Further analysis revealed that the recurrence rate of all-grade irAEs was not significantly different in different rechallenged ICIs (χ ² = 0.800, p = 0.670, df = 2). Specifically, for patients initially treated with anti-PD-1/PD-L1 antibodies, anti-CTLA-4 antibodies rechallenge had a significantly higher incidence of all-grade irAEs than anti-PD-1/PD-L1 antibodies rechallenge (p = 0.040). However, for patients initially treated with anti-CTLA-4 antibodies or combination, no significant difference existed in the incidence of all-grade irAEs in different rechallenged ICIs (initial anti-CTLA-4 antibodies: χ ² = 0.248, p = 0.618, df = 1; initial combination: χ ² = 0.391, p = 0.532, df = 1) (see Supplementary Material 2: Tables S4, S5 ).

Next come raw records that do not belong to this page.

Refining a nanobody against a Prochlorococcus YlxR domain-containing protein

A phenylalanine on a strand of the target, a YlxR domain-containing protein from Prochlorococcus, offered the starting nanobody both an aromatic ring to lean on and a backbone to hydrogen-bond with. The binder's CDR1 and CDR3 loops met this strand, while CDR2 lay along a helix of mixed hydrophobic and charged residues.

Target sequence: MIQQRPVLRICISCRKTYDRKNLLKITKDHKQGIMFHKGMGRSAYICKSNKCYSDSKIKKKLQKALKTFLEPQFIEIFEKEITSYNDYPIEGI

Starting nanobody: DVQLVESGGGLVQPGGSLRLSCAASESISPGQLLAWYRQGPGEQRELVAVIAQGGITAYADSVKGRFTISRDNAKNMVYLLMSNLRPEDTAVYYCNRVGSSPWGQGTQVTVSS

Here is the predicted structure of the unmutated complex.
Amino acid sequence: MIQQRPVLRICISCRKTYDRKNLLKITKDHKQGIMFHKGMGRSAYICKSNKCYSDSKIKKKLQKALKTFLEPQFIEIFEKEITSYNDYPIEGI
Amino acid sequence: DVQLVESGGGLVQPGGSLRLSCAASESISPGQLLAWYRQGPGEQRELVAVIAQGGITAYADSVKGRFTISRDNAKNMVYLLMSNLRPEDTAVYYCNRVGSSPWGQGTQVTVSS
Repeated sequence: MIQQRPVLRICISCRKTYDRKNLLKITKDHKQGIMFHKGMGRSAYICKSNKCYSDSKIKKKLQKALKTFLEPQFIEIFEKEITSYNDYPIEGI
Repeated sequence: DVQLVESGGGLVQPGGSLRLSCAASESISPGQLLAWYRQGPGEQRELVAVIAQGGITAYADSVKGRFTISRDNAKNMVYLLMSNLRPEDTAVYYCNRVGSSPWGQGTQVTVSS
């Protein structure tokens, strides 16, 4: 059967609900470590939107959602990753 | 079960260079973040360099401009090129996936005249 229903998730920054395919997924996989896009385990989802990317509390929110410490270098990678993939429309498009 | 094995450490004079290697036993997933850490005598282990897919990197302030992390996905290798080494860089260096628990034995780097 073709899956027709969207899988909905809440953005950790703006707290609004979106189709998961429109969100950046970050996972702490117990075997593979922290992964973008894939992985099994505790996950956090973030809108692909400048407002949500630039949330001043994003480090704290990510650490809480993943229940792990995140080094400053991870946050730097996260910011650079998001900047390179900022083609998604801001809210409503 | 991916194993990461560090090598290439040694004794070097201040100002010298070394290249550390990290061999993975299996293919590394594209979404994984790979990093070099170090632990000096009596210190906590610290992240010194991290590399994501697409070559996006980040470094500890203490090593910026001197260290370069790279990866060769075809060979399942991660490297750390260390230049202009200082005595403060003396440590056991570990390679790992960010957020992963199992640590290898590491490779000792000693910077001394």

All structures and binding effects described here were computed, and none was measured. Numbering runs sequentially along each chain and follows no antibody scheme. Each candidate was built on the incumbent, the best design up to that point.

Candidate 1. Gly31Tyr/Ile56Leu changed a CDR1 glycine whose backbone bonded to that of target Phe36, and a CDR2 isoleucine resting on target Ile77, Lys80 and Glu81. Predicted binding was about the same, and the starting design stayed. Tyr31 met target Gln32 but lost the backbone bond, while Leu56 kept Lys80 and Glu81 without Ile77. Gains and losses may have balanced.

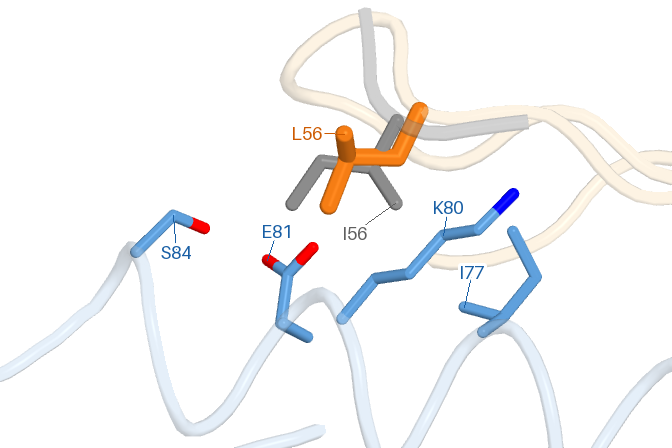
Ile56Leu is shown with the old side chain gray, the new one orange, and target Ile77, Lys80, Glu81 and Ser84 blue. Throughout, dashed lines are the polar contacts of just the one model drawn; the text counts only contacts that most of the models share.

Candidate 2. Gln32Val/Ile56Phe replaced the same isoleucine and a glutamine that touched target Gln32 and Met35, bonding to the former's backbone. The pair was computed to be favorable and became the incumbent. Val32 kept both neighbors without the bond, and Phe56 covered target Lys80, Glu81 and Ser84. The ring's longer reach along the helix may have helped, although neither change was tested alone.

Eight cohort studies were included in the analysis of efficacy (9–11, 14, 15, 21, 25, 29). The pooled ORR and DCR of ICI rechallenge were 43.1% and 73.6%, respectively. No significant difference was noted between initial ICI treatment and ICI rechallenge for ORR (OR, 0.45; 95% CI, 0.15–1.35; p = 0.155; I ² = 66.6%) (see Figure 4 ). Similarly, no significant difference was noted between initial ICI treatment and ICI rechallenge for DCR (OR, 0.70; 95% CI, 0.24–2.06; p = 0.521; I ² = 41.9%) (see Figure 4 ). Further pooled analysis revealed that compared with initial ICI treatment, ICI rechallenge in patients with NSCLC has no significant difference for ORR (OR 0.36; 95% CI, 0.11–1.20; p = 0.097; I ² = 71.6%) and DCR (OR, 0.65; 95% CI, 0.16–2.65, p = 0.543; I ² = 60.3%) (see Figure 5 ).

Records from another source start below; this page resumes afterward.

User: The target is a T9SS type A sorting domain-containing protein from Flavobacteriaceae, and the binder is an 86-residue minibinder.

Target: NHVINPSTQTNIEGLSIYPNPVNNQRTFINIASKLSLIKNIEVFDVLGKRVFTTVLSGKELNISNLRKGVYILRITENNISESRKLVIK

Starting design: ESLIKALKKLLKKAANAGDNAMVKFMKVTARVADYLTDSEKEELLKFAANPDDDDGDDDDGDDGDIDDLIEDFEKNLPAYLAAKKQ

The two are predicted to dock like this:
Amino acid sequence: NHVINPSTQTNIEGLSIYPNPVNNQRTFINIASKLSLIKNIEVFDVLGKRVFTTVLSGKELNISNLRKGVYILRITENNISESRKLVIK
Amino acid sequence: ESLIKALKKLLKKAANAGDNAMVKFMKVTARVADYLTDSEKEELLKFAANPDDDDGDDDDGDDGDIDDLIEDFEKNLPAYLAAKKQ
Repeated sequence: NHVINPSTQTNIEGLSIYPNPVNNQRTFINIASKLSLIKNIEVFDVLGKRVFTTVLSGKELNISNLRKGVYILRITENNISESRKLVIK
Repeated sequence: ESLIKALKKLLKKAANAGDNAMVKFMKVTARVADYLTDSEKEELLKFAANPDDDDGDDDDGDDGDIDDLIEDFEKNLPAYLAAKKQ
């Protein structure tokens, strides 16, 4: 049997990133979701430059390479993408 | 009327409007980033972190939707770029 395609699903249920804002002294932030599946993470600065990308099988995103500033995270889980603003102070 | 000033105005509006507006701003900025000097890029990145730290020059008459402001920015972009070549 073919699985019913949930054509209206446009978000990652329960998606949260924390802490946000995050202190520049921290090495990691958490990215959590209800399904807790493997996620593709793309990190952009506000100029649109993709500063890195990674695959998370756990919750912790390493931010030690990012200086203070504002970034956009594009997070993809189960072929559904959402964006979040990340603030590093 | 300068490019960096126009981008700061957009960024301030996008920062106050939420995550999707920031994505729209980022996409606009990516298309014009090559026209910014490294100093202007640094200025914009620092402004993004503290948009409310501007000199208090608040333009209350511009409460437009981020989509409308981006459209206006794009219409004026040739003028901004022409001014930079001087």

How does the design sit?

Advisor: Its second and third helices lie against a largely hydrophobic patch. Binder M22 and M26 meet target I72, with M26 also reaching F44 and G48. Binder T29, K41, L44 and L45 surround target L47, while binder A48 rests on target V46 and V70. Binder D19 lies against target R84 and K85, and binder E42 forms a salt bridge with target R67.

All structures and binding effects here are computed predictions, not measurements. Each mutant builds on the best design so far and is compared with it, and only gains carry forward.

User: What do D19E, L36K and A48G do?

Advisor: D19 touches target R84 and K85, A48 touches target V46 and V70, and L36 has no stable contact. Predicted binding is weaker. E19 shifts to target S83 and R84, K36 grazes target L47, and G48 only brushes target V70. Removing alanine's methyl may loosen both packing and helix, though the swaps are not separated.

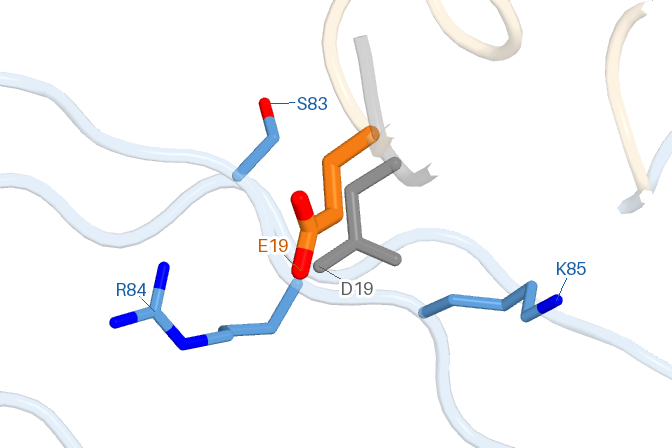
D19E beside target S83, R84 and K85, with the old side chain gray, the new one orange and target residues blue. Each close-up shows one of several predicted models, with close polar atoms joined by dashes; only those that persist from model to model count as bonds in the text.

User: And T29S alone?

Table 2 shows the factors associated with the occurrence of all-grade and high-grade rechallenged irAEs. For high-grade rechallenged irAEs, univariate analysis showed that gastrointestinal irAEs (OR, 6.81; 95% CI, 1.58–29.26; p = 0.010) and time interval between initial irAEs and ICI rechallenge (OR, 1.02; 95% CI, 1.00–1.05; p = 0.031) were associated with a higher recurrence, whereas initial anti-PD-1/PD-L1 antibodies were associated with a lower recurrence (OR, 0.26; 95% CI, 0.07–0.99; p = 0.049). For all-grade rechallenged irAEs, anti-PD-1/PD-L1 antibodies rechallenge was associated with a lower recurrence (OR, 0.28; 95% CI, 0.08–0.94; p = 0.039). Factors selected from the univariate analysis (p < 0.1) for multivariate analysis showed no significance for both high-grade and all-grade rechallenged irAEs (p > 0.05).

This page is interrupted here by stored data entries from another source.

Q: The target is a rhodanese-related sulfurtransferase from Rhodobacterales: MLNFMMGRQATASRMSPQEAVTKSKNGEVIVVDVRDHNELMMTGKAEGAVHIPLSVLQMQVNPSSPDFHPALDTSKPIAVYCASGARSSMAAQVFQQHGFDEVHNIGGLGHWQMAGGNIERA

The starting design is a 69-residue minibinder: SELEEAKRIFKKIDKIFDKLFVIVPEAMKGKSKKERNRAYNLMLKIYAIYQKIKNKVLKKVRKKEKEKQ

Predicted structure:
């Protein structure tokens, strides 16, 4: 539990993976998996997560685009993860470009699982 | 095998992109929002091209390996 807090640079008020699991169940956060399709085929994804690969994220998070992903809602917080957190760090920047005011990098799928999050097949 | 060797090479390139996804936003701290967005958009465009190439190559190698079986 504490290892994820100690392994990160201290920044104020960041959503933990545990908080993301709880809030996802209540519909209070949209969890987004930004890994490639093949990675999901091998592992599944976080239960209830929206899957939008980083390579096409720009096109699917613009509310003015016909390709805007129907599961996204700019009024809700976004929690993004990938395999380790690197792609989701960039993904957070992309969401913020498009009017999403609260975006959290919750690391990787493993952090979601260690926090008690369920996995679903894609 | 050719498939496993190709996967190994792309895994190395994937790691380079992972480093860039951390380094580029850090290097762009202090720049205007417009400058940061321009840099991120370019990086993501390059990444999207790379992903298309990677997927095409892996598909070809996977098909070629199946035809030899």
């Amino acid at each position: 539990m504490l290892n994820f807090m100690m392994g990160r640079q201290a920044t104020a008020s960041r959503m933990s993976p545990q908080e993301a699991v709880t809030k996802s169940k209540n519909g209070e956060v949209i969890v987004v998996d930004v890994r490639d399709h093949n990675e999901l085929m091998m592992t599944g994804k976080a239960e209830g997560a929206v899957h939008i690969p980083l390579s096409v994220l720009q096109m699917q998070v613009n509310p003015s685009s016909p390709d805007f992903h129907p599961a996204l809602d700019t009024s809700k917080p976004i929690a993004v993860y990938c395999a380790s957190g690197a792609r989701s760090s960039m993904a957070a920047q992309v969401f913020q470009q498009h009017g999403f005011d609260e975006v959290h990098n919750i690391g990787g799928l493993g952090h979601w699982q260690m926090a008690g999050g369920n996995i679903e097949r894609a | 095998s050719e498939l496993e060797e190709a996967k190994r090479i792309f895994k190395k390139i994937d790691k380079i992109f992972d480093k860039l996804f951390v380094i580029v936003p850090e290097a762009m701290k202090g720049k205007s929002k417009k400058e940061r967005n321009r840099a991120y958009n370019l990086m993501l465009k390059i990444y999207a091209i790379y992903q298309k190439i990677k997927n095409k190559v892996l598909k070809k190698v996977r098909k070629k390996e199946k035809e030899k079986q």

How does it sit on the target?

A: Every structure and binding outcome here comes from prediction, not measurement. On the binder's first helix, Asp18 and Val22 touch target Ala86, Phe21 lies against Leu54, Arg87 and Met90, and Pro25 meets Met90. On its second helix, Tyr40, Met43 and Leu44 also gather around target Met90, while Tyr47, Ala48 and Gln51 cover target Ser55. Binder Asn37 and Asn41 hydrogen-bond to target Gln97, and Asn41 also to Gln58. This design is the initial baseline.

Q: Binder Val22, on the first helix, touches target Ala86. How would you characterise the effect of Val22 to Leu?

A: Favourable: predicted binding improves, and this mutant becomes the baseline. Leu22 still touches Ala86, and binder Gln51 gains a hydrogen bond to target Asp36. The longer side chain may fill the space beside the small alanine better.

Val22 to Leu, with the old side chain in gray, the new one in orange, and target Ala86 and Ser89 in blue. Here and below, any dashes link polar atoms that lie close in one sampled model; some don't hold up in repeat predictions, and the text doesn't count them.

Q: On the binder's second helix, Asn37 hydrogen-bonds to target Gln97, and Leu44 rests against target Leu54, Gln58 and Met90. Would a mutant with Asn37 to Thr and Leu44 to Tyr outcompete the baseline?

Univariate analysis for ORR and DCR after ICI rechallenge showed that no clinical factors of patients were found significant (p < 0.05) and multivariate analysis was not applicable (see Supplementary Material 2: Table S6 ).

In the sensitivity analysis, the pooled results for all-grade irAEs, high-grade irAEs, ORR, and DCR remained stable, regardless of which study was deleted, which indicates the robust association (see Supplementary Material 2: Figure S1 ).